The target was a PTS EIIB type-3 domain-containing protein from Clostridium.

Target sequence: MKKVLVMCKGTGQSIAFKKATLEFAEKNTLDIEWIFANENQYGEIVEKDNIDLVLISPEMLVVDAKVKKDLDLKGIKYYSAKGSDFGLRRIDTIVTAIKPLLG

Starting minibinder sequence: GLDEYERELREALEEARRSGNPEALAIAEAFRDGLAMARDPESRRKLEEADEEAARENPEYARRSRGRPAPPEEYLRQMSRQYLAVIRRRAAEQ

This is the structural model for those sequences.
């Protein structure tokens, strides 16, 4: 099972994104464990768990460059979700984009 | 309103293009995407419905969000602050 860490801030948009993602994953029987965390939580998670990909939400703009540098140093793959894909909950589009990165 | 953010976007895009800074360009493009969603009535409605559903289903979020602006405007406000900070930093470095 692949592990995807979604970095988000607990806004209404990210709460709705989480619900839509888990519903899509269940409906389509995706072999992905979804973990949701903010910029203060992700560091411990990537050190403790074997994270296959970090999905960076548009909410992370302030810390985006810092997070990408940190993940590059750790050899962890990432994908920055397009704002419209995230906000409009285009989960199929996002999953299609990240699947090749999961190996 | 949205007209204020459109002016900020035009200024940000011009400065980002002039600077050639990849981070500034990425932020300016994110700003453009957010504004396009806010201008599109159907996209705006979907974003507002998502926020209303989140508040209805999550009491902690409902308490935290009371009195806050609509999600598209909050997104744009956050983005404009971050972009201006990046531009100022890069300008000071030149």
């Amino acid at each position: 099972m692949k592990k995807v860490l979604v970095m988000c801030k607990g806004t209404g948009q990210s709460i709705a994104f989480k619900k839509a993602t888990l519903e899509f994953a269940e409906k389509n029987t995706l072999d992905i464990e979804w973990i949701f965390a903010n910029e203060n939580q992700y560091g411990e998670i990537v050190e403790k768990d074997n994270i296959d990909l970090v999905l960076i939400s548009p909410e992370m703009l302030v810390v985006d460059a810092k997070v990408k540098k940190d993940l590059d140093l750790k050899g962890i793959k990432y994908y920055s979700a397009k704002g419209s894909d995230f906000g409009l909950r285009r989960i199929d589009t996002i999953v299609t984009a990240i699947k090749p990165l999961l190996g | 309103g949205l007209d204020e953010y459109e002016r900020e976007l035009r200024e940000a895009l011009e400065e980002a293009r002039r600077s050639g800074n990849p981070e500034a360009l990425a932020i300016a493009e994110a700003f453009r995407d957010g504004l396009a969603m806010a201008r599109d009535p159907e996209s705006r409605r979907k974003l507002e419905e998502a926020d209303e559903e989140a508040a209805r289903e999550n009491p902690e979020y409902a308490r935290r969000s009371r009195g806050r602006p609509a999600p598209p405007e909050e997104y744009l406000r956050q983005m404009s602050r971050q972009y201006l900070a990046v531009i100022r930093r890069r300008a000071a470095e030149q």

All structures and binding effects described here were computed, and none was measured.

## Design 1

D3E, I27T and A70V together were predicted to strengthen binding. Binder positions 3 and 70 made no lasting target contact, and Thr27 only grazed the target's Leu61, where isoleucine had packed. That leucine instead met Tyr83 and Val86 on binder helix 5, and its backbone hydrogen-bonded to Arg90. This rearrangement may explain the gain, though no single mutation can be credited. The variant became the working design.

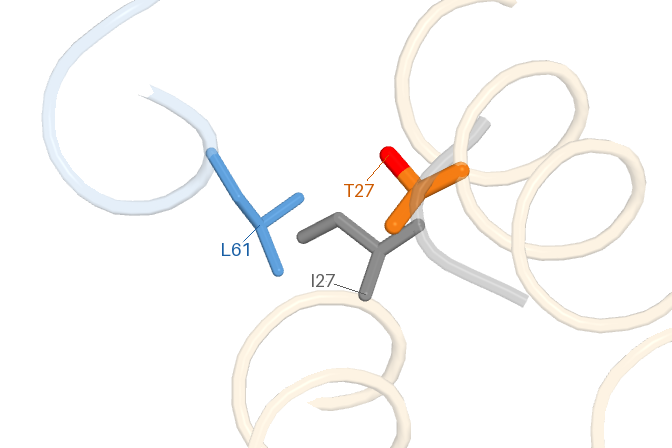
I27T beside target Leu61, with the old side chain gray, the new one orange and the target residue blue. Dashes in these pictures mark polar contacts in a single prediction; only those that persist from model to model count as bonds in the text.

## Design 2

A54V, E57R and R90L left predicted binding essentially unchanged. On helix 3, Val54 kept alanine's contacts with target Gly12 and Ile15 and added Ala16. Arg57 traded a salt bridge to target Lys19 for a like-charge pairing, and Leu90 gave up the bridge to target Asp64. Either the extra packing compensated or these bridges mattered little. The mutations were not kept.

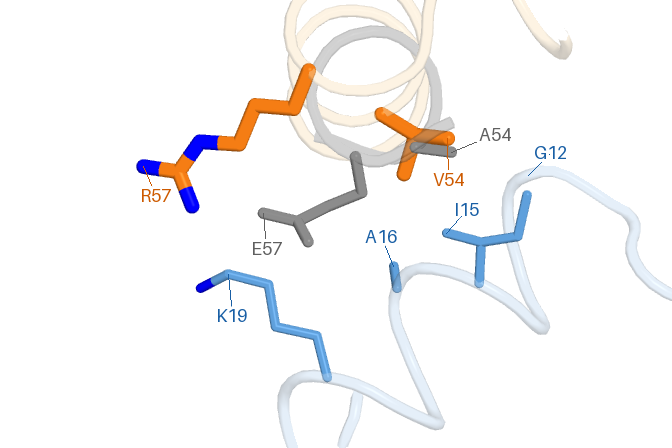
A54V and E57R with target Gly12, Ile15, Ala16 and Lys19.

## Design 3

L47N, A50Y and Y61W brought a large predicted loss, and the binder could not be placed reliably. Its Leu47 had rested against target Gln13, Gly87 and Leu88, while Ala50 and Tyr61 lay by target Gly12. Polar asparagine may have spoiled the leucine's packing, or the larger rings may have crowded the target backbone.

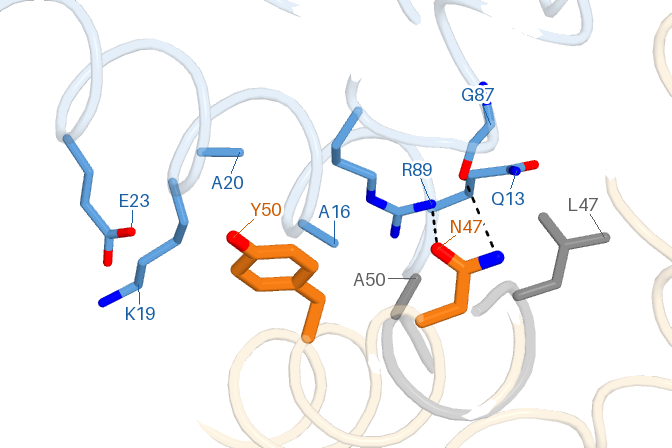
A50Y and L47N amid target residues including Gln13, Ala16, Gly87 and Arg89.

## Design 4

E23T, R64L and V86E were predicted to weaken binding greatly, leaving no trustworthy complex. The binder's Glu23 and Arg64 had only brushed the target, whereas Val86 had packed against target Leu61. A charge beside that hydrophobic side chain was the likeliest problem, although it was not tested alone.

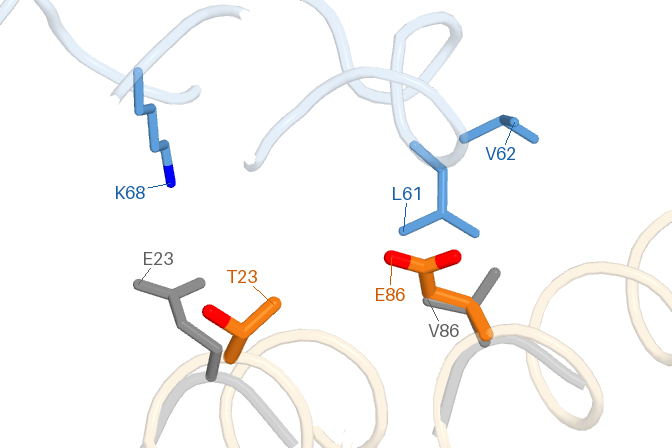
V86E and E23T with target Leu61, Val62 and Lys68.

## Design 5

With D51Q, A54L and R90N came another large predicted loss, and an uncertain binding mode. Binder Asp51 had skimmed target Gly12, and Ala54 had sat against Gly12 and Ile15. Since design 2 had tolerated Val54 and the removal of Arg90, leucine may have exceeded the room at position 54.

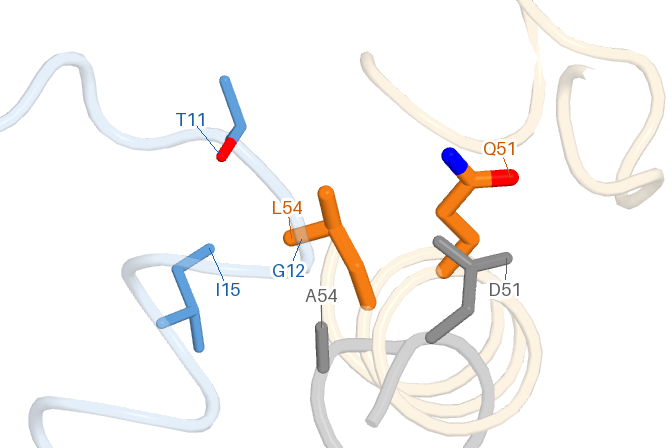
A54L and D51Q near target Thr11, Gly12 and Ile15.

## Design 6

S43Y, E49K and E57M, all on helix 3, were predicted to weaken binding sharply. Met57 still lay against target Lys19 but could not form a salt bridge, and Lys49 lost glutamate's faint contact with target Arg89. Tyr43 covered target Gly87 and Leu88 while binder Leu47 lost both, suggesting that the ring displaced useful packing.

——

* [Problem details]
In the listing above, find the line with "All structures and" and the line with "## Design 2". Copy exactly those two and every line between, without the pictures.

* [Exercise output]
All structures and binding effects described here were computed, and none was measured.

## Design 1

D3E, I27T and A70V together were predicted to strengthen binding. Binder positions 3 and 70 made no lasting target contact, and Thr27 only grazed the target's Leu61, where isoleucine had packed. That leucine instead met Tyr83 and Val86 on binder helix 5, and its backbone hydrogen-bonded to Arg90. This rearrangement may explain the gain, though no single mutation can be credited. The variant became the working design.

I27T beside target Leu61, with the old side chain gray, the new one orange and the target residue blue. Dashes in these pictures mark polar contacts in a single prediction; only those that persist from model to model count as bonds in the text.

## Design 2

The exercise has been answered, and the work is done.